ABOUT THIS EXERCISE
Would you return, word for word, the lines of the data below from the line with "## Design 3: L103R/L110F" through the line with "## Design 4: L101R", and no others?

(Items from a data source)
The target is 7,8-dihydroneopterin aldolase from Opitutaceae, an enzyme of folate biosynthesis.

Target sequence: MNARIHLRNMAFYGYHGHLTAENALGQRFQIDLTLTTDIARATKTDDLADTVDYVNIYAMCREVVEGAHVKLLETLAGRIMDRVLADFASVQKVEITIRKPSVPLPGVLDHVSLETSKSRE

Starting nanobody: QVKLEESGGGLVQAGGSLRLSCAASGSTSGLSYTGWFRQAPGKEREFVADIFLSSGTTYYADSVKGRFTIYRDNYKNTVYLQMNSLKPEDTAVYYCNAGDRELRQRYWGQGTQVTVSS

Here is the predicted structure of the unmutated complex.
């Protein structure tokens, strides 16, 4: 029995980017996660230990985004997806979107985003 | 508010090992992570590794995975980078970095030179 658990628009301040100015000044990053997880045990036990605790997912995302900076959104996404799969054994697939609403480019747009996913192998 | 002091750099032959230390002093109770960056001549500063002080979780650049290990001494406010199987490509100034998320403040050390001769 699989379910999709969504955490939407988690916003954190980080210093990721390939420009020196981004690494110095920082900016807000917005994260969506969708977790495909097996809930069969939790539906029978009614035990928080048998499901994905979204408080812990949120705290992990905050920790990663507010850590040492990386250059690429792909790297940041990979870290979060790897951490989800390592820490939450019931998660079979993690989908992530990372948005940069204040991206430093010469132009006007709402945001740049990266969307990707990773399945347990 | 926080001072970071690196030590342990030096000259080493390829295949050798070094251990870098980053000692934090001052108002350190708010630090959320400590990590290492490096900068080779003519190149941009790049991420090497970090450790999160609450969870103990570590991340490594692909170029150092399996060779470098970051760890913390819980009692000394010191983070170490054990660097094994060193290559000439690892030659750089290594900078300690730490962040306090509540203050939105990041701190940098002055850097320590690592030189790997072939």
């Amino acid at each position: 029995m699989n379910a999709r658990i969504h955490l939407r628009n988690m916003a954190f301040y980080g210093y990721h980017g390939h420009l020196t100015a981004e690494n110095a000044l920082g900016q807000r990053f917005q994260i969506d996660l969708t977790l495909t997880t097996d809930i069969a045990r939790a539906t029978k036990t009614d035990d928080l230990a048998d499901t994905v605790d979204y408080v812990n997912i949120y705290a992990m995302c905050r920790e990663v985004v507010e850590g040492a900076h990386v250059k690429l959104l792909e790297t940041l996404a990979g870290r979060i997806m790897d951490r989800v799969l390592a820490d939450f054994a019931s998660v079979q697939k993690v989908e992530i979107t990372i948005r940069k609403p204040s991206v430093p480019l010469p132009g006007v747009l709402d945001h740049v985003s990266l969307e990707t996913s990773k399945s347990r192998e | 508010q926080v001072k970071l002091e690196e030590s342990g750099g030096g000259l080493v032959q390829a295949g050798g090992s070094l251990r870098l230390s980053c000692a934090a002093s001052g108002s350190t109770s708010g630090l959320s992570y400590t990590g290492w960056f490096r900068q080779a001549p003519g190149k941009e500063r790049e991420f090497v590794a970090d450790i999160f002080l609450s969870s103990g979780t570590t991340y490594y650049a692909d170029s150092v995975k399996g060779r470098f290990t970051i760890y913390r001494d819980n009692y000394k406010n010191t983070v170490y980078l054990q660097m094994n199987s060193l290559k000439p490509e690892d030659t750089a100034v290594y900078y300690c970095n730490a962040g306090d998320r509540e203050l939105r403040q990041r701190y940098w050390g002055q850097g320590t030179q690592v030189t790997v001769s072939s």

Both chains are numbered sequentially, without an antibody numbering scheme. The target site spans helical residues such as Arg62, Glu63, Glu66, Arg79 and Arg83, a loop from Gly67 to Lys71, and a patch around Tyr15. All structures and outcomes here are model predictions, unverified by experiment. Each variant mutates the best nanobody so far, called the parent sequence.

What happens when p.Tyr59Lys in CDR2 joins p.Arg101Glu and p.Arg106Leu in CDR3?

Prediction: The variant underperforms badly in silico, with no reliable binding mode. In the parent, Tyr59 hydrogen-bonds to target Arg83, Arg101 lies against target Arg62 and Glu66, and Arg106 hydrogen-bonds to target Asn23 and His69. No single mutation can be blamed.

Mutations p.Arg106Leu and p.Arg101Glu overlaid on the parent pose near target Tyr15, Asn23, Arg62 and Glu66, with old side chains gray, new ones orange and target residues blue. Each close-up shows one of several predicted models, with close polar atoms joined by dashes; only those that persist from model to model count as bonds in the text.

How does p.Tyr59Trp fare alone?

---

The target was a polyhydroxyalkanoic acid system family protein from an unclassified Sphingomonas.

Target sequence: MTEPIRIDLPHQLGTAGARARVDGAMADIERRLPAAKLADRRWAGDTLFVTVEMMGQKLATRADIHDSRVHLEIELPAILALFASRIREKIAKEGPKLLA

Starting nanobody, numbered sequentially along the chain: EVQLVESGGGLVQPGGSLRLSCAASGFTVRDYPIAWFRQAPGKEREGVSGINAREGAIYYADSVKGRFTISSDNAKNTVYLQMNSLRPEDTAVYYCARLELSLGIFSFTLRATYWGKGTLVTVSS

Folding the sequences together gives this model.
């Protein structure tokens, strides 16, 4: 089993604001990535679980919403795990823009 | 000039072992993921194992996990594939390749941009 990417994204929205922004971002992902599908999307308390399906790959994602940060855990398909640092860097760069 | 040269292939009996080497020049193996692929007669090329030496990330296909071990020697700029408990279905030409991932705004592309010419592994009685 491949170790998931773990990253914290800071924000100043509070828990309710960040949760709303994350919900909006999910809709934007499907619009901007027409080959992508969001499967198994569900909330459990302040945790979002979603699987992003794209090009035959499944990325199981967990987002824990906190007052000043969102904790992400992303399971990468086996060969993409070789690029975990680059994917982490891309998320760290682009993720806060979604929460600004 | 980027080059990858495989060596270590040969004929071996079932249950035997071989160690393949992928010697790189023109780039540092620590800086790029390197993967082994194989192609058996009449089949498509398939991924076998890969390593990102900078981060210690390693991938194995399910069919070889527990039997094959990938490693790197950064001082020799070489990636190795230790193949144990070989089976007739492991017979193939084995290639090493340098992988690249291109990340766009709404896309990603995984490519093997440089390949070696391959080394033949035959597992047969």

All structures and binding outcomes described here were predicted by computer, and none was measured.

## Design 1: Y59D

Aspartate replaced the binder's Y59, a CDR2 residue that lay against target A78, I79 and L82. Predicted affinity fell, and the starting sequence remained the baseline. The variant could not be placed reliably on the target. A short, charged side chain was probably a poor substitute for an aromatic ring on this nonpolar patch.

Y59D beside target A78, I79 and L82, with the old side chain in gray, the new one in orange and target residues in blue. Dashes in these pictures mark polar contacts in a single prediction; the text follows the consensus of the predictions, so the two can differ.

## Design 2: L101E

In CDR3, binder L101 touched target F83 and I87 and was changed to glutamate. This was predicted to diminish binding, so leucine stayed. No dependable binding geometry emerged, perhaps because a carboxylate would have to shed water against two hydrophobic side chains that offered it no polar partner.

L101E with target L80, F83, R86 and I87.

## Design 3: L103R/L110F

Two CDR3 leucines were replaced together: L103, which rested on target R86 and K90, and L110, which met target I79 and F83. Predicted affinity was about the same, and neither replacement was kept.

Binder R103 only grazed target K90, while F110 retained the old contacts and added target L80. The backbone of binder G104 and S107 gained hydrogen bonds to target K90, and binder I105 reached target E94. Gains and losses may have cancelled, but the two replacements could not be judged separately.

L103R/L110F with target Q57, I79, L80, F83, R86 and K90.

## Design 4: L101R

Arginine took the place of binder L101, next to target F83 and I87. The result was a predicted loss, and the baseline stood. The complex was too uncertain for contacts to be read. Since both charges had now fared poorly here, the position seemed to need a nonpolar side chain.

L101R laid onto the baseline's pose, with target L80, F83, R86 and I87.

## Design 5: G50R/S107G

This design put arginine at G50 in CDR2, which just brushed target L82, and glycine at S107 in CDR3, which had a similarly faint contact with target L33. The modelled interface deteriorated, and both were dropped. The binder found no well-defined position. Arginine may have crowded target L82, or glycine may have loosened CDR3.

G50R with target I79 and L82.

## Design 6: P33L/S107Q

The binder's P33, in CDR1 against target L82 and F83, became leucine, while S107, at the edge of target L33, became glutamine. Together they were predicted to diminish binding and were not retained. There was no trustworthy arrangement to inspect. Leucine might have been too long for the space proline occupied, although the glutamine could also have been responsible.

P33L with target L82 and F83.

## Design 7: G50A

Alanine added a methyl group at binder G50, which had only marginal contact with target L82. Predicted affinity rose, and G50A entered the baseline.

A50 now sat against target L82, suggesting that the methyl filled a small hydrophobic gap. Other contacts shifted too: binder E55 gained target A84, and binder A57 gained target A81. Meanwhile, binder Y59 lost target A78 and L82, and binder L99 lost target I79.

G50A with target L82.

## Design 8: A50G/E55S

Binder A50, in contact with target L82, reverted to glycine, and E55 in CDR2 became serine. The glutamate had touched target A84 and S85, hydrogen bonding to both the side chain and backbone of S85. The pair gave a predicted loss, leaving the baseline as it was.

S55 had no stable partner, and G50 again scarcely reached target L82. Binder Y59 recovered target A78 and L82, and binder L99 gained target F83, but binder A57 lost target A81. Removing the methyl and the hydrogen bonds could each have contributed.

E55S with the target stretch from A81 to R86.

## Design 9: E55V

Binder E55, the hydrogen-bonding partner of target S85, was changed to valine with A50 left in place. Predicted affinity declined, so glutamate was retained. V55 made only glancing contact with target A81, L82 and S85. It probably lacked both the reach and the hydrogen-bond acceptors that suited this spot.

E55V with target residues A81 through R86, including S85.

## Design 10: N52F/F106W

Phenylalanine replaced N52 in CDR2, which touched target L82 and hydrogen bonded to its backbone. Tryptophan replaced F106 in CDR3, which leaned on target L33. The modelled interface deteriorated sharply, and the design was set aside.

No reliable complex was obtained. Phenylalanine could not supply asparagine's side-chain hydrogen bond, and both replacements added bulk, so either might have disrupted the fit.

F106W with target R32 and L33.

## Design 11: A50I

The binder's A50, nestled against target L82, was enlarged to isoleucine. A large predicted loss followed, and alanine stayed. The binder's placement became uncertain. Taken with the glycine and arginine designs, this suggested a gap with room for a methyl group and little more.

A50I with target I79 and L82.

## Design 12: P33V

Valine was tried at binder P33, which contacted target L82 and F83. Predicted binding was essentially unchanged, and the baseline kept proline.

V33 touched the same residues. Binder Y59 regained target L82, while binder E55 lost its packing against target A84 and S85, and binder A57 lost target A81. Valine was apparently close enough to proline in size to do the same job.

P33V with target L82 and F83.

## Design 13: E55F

ANSWER SPACE
## Design 3: L103R/L110F

Two CDR3 leucines were replaced together: L103, which rested on target R86 and K90, and L110, which met target I79 and F83. Predicted affinity was about the same, and neither replacement was kept.

Binder R103 only grazed target K90, while F110 retained the old contacts and added target L80. The backbone of binder G104 and S107 gained hydrogen bonds to target K90, and binder I105 reached target E94. Gains and losses may have cancelled, but the two replacements could not be judged separately.

L103R/L110F with target Q57, I79, L80, F83, R86 and K90.

## Design 4: L101R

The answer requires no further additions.